#### EXERCISE DETAILS:
Of the lines below, copy those that hold the word "alone".

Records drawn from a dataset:
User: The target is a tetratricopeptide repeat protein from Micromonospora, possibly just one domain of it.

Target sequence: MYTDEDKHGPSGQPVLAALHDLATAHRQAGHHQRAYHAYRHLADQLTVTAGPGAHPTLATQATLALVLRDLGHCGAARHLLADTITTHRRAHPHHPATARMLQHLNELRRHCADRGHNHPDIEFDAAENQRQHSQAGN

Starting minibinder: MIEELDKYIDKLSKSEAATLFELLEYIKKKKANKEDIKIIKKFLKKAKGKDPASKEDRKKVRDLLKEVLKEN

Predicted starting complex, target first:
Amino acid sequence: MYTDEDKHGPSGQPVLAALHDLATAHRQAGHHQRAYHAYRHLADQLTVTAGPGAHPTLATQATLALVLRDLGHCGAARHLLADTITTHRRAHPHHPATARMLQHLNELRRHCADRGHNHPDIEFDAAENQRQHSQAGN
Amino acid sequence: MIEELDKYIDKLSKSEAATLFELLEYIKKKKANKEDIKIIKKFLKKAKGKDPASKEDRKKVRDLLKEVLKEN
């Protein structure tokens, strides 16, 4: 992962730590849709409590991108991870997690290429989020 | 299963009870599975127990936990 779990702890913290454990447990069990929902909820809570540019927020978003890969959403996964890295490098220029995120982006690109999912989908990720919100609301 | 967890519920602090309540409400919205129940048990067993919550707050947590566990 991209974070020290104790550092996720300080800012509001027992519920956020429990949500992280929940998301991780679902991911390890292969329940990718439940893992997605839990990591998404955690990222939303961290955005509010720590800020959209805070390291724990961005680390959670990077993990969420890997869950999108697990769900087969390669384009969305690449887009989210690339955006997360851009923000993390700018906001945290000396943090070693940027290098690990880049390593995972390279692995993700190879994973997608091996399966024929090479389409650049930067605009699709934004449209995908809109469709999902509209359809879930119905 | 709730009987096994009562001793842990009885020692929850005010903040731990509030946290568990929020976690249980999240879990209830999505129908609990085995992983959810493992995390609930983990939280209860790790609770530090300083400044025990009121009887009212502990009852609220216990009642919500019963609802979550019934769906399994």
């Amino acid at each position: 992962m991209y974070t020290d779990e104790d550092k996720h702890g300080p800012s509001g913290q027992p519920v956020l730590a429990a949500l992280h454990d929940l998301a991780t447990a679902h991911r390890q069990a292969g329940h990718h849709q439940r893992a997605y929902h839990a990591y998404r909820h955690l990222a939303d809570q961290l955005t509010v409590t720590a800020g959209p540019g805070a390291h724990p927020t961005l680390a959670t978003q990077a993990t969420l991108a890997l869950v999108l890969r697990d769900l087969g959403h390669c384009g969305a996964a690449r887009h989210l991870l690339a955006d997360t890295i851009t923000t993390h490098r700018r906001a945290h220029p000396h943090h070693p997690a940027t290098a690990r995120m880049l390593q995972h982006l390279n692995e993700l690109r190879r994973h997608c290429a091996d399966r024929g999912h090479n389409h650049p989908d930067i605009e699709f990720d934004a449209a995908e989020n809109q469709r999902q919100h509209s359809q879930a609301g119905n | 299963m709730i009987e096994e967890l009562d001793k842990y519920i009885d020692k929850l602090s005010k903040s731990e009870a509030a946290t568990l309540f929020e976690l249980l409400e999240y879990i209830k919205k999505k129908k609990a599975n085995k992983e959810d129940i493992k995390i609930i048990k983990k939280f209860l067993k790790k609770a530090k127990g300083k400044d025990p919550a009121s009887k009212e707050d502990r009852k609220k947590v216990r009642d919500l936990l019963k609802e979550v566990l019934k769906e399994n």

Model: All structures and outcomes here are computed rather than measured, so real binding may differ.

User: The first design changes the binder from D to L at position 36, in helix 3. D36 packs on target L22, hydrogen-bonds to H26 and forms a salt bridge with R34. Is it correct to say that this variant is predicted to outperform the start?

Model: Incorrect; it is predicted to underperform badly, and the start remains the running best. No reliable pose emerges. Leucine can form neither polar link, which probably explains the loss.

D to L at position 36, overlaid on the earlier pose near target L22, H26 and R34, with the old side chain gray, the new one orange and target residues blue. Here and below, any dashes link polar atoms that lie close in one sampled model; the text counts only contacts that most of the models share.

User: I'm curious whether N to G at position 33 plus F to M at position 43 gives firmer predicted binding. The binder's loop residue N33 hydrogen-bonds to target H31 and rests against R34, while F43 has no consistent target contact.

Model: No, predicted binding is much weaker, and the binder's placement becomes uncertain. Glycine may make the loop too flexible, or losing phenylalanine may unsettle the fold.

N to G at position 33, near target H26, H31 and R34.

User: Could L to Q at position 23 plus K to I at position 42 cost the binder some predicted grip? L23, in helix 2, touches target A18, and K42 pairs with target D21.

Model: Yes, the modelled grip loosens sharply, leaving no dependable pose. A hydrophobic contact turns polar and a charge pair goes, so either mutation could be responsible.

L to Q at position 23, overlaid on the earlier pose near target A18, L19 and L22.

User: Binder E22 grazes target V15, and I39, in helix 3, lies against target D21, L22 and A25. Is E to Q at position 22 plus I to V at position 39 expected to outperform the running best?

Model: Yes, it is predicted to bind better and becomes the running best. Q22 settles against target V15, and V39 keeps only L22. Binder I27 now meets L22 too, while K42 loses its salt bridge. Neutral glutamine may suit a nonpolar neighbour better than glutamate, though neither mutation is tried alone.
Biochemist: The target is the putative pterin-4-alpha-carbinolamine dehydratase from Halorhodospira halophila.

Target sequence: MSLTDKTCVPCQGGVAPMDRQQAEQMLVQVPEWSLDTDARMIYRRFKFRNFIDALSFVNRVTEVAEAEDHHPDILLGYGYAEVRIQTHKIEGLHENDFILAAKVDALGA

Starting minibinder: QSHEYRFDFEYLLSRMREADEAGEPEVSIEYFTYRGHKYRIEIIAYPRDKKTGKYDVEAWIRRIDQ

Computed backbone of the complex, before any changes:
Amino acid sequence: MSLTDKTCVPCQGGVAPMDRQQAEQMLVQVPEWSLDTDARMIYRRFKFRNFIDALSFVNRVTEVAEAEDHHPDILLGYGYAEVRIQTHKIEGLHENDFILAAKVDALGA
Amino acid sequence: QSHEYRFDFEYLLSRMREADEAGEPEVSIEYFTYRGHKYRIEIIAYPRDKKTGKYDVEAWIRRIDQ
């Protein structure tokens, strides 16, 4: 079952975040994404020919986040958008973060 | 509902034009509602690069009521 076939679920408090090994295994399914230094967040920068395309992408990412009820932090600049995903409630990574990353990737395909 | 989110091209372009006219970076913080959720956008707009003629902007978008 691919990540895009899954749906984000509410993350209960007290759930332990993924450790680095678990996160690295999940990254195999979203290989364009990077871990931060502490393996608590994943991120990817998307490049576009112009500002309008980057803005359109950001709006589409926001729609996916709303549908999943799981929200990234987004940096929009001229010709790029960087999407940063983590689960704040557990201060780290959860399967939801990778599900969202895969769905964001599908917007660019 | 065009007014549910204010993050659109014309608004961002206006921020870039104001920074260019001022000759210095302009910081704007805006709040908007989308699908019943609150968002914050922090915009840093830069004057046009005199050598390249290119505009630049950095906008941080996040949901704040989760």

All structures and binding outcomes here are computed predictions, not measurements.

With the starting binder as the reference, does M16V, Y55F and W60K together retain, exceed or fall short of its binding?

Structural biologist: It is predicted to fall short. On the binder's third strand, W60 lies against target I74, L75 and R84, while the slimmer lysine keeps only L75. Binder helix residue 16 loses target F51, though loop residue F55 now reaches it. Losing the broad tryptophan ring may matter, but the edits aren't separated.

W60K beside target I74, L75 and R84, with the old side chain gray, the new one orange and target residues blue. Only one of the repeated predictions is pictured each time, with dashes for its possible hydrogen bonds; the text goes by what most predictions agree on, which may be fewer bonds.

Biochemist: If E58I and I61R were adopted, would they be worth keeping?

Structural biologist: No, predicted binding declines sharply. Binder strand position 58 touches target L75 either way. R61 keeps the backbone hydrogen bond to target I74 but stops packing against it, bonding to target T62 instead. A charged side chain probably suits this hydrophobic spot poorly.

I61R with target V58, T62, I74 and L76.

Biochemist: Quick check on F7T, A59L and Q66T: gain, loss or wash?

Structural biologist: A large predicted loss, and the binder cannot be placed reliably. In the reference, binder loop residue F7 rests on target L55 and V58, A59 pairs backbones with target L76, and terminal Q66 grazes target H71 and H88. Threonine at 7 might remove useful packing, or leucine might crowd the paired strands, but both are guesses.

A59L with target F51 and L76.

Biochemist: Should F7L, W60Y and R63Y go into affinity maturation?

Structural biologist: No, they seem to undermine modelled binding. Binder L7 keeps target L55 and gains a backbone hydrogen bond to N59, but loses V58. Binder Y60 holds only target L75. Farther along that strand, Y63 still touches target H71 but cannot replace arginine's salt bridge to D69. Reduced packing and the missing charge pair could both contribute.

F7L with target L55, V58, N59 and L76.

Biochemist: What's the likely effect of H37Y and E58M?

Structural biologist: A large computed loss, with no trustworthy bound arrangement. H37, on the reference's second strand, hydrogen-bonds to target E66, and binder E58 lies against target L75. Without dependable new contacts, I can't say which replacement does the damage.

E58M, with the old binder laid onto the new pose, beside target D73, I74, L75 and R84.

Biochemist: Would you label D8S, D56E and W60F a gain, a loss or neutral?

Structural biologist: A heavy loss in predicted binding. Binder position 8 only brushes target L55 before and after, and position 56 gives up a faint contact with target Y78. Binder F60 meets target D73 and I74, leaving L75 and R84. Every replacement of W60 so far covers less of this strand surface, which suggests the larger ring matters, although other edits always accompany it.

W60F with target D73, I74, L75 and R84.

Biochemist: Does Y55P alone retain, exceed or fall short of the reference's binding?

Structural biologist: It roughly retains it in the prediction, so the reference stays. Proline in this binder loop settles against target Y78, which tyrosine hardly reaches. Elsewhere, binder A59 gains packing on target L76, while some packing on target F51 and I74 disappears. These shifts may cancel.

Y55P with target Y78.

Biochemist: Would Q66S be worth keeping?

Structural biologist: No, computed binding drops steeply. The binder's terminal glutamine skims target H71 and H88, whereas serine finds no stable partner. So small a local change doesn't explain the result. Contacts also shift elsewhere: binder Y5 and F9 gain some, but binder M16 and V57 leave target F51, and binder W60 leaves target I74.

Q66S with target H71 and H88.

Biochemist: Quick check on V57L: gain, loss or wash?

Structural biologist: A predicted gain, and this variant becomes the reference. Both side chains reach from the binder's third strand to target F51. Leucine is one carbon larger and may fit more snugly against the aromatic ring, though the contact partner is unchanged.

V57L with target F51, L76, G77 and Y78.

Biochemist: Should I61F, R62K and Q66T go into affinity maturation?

#### WORKED SOLUTION:
Model: Yes, it is predicted to bind better and becomes the running best. Q22 settles against target V15, and V39 keeps only L22. Binder I27 now meets L22 too, while K42 loses its salt bridge. Neutral glutamine may suit a nonpolar neighbour better than glutamate, though neither mutation is tried alone.
Biochemist: Does Y55P alone retain, exceed or fall short of the reference's binding?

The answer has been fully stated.